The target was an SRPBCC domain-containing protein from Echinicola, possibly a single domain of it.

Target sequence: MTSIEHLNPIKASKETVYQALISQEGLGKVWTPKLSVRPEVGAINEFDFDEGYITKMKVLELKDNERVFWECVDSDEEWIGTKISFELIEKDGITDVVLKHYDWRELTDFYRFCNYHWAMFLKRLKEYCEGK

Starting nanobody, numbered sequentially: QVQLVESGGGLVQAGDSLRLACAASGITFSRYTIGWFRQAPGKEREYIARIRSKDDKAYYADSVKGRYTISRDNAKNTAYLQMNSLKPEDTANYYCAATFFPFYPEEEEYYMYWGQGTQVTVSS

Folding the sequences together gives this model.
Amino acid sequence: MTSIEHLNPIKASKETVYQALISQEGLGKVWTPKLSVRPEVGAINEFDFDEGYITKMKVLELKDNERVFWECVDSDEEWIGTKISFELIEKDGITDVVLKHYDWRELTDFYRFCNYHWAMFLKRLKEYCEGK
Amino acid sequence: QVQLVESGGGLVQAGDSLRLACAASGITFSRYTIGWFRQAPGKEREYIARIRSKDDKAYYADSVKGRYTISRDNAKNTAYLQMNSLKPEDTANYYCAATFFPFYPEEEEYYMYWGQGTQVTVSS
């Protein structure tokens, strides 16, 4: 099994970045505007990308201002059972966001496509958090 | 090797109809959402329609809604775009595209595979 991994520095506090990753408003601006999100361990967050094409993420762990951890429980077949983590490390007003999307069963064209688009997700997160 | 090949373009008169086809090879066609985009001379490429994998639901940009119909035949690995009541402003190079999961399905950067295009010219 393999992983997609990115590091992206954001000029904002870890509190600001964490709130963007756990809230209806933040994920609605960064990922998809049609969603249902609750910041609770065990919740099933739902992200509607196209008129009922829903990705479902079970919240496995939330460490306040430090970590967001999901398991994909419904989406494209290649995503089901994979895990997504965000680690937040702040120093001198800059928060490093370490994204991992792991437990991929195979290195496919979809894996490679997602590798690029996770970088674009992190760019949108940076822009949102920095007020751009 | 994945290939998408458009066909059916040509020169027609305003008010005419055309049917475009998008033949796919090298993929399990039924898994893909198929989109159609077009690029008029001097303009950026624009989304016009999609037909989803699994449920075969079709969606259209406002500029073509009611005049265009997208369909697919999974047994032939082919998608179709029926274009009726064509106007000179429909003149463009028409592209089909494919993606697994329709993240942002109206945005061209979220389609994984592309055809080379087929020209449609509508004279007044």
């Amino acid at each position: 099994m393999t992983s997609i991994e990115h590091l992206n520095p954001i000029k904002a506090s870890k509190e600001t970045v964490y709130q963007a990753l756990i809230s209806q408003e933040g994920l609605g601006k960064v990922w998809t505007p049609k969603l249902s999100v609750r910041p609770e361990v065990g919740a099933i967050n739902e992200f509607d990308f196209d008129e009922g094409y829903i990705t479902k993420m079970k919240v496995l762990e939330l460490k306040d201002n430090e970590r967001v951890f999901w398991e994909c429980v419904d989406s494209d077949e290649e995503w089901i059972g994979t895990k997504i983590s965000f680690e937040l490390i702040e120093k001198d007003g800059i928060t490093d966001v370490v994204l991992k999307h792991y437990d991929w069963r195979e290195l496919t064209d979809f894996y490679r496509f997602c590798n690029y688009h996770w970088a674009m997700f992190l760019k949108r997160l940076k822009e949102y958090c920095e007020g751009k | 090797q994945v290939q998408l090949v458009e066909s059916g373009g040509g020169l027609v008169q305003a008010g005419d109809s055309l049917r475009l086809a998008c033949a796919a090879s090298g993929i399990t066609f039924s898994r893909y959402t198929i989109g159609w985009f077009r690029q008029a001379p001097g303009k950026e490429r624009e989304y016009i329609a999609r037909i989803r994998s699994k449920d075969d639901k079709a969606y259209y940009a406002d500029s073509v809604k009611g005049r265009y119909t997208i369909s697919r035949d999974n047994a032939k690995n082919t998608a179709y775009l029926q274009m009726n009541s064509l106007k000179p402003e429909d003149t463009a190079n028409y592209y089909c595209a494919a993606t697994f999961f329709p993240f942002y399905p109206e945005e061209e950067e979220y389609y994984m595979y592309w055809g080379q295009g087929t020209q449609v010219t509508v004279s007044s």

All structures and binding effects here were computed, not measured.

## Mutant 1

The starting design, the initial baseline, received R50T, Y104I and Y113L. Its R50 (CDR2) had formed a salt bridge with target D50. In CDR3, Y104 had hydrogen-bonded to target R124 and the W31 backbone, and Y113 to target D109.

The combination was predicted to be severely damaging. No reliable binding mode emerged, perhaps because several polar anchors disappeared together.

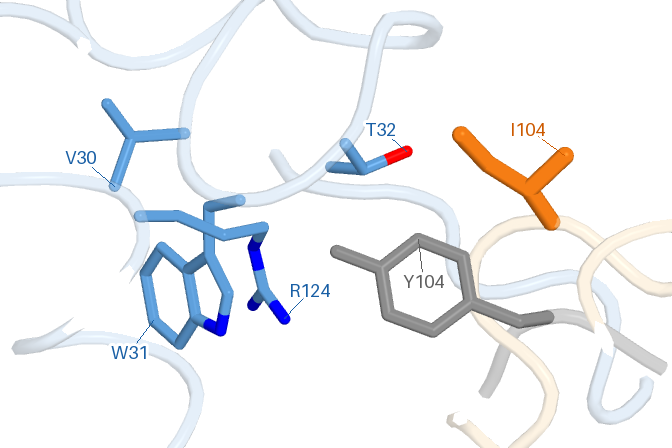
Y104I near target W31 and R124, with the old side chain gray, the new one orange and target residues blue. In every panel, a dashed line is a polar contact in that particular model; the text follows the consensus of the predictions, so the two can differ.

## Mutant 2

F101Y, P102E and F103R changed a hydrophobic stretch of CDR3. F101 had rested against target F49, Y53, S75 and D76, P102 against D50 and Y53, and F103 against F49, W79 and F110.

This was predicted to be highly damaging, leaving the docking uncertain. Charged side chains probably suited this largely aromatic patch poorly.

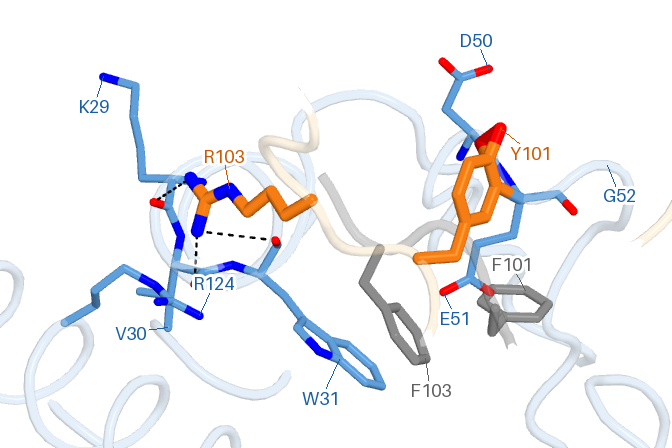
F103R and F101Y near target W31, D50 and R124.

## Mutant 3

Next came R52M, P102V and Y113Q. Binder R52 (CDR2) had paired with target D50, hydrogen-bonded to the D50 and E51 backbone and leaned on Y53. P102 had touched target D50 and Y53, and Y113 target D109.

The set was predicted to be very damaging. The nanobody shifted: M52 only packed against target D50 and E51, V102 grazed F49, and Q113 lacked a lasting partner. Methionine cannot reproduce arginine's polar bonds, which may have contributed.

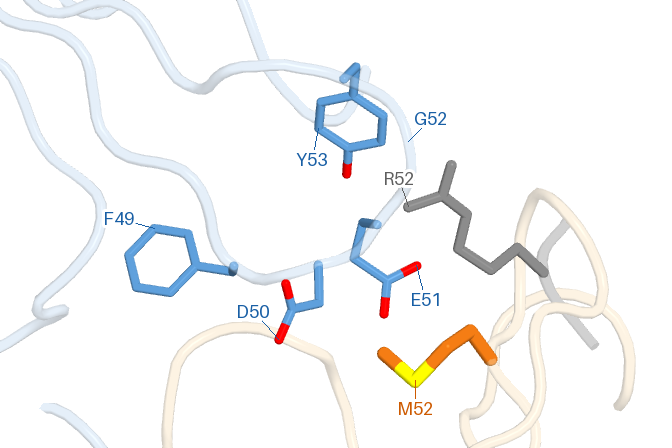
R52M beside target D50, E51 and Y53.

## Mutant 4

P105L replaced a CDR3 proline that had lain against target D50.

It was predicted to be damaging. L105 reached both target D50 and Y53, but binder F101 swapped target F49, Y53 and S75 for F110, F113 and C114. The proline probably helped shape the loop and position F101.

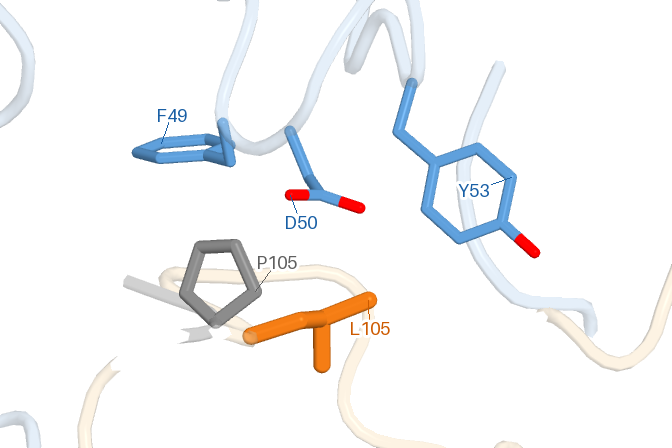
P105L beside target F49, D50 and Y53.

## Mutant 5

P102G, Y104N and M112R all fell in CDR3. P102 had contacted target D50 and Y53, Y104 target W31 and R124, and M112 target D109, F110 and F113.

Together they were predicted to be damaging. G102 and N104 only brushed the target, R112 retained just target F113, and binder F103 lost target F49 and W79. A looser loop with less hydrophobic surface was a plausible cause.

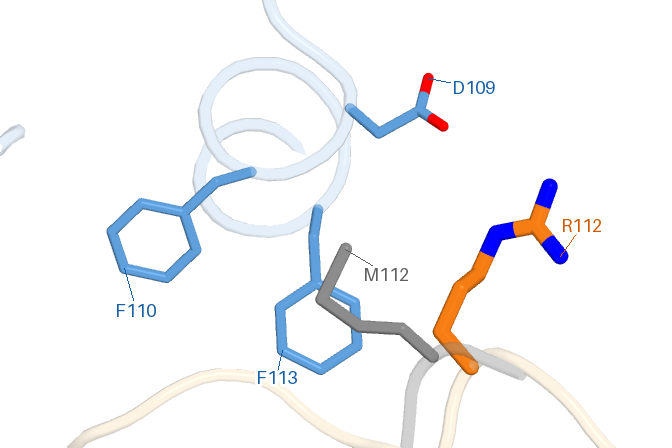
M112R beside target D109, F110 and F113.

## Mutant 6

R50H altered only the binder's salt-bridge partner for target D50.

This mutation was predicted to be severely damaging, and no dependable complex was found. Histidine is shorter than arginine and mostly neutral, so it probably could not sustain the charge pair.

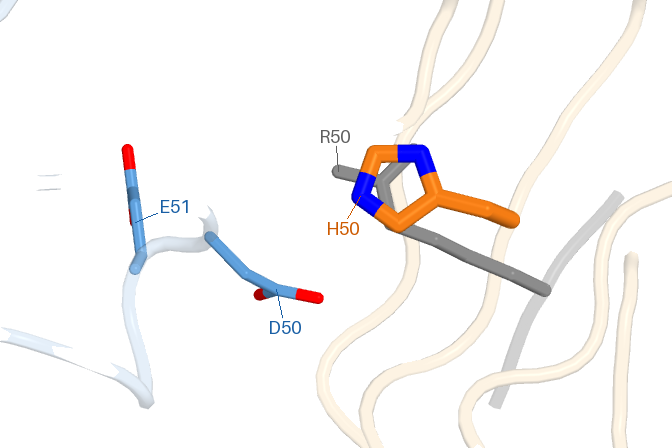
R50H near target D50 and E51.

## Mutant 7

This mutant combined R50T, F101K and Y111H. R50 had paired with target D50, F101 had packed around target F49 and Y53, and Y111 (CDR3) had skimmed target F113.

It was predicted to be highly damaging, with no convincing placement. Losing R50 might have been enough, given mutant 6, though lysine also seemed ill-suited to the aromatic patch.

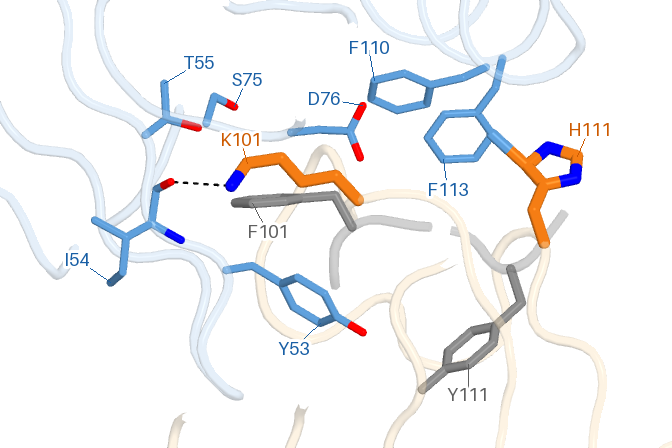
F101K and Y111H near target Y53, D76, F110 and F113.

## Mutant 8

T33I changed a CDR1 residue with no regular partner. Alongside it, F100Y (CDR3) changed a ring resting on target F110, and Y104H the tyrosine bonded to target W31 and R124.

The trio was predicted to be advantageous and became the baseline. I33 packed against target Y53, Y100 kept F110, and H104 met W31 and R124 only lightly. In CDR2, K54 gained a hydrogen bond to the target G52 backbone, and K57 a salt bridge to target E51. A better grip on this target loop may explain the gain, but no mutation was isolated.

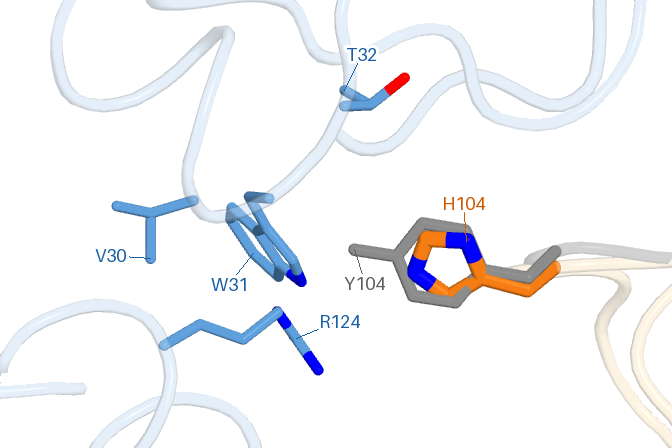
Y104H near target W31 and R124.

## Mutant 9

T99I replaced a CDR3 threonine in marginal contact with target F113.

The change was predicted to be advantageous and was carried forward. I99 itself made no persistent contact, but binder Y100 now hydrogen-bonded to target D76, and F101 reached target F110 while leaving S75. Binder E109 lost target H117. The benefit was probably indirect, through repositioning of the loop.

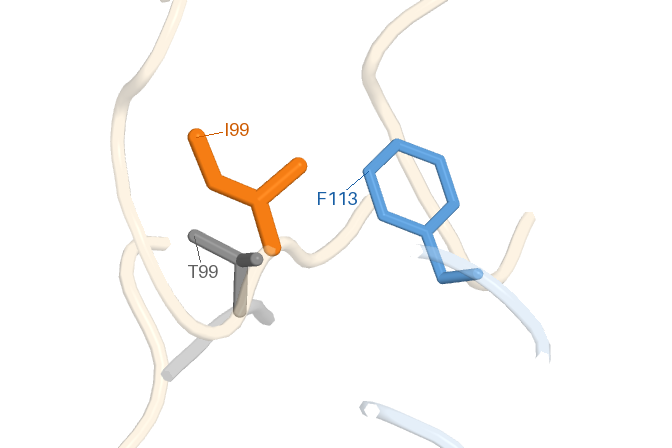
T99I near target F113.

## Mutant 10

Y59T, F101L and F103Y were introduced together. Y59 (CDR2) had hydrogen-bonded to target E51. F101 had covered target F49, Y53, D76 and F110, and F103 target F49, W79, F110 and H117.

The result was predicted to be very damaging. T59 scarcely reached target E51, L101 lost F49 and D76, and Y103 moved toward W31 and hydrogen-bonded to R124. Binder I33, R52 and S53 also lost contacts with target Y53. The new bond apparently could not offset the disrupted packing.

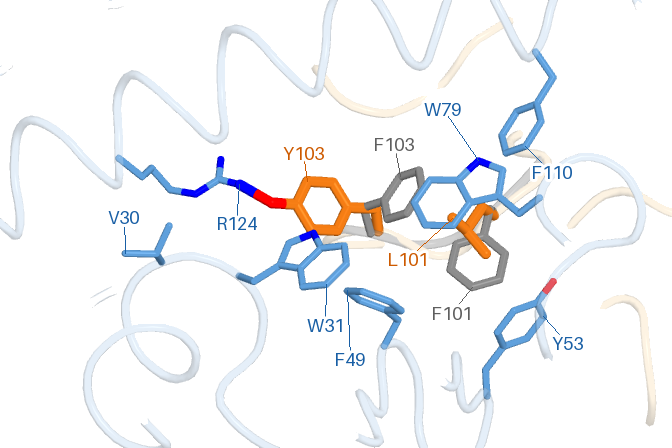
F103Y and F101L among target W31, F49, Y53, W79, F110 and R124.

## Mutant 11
^^^^^^^^
PROBLEM REQUIREMENTS = Find the line with "P105L replaced a" in the entries above. Set down exactly every line from it up to and including the line with "## Mutant 5", images excluded.

RESULT OF THE EXERCISE =
P105L replaced a CDR3 proline that had lain against target D50.

It was predicted to be damaging. L105 reached both target D50 and Y53, but binder F101 swapped target F49, Y53 and S75 for F110, F113 and C114. The proline probably helped shape the loop and position F101.

P105L beside target F49, D50 and Y53.

## Mutant 5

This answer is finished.